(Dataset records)
__________________________________________________

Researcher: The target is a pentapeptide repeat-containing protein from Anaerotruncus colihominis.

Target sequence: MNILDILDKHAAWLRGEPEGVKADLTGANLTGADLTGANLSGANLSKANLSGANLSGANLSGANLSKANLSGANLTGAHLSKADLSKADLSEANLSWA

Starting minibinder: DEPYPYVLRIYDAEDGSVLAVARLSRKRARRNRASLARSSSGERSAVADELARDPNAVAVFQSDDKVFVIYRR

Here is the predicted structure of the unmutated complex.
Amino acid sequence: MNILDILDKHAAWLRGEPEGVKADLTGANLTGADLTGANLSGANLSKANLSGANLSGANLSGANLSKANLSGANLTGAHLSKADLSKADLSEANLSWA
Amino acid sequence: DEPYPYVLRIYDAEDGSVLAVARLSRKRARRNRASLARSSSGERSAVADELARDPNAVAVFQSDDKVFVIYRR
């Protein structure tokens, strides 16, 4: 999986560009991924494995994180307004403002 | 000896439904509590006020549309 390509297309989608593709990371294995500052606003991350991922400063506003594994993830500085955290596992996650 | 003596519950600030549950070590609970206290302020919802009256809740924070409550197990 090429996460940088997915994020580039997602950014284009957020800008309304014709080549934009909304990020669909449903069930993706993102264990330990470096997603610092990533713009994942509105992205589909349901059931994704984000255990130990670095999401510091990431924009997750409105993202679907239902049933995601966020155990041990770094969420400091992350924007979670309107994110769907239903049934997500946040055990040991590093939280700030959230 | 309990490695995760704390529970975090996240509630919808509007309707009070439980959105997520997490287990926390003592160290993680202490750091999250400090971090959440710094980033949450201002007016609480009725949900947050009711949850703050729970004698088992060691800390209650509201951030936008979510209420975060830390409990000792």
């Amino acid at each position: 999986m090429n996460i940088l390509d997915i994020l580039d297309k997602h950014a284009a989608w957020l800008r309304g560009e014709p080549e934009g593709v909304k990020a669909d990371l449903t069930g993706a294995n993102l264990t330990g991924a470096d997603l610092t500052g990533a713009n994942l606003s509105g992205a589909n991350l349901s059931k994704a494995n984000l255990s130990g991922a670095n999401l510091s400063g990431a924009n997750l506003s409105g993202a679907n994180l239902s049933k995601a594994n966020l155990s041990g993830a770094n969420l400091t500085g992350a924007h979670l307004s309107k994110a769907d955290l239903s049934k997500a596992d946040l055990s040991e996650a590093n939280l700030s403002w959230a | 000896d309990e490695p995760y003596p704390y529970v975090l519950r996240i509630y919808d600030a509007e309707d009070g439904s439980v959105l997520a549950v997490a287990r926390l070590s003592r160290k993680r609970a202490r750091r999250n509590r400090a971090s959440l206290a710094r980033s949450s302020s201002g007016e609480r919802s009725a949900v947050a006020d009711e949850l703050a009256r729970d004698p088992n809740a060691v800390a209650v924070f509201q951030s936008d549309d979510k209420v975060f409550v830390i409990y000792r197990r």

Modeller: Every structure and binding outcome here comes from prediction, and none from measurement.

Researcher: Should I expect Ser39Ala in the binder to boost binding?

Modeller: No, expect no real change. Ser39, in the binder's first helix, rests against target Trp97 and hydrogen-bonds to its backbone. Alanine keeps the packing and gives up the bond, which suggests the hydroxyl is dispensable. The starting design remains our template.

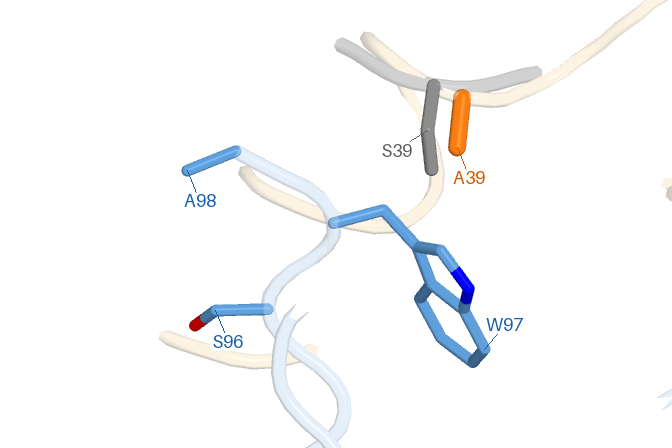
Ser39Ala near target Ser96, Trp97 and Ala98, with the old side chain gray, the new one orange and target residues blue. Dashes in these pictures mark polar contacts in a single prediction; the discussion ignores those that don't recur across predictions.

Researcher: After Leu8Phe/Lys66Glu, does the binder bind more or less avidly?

__________________________________________________

[Try it] Write out the lines above from the one containing "Ser39Ala near target" through the last, exactly as they are.

[Exercise answer]
Ser39Ala near target Ser96, Trp97 and Ala98, with the old side chain gray, the new one orange and target residues blue. Dashes in these pictures mark polar contacts in a single prediction; the discussion ignores those that don't recur across predictions.

Researcher: After Leu8Phe/Lys66Glu, does the binder bind more or less avidly?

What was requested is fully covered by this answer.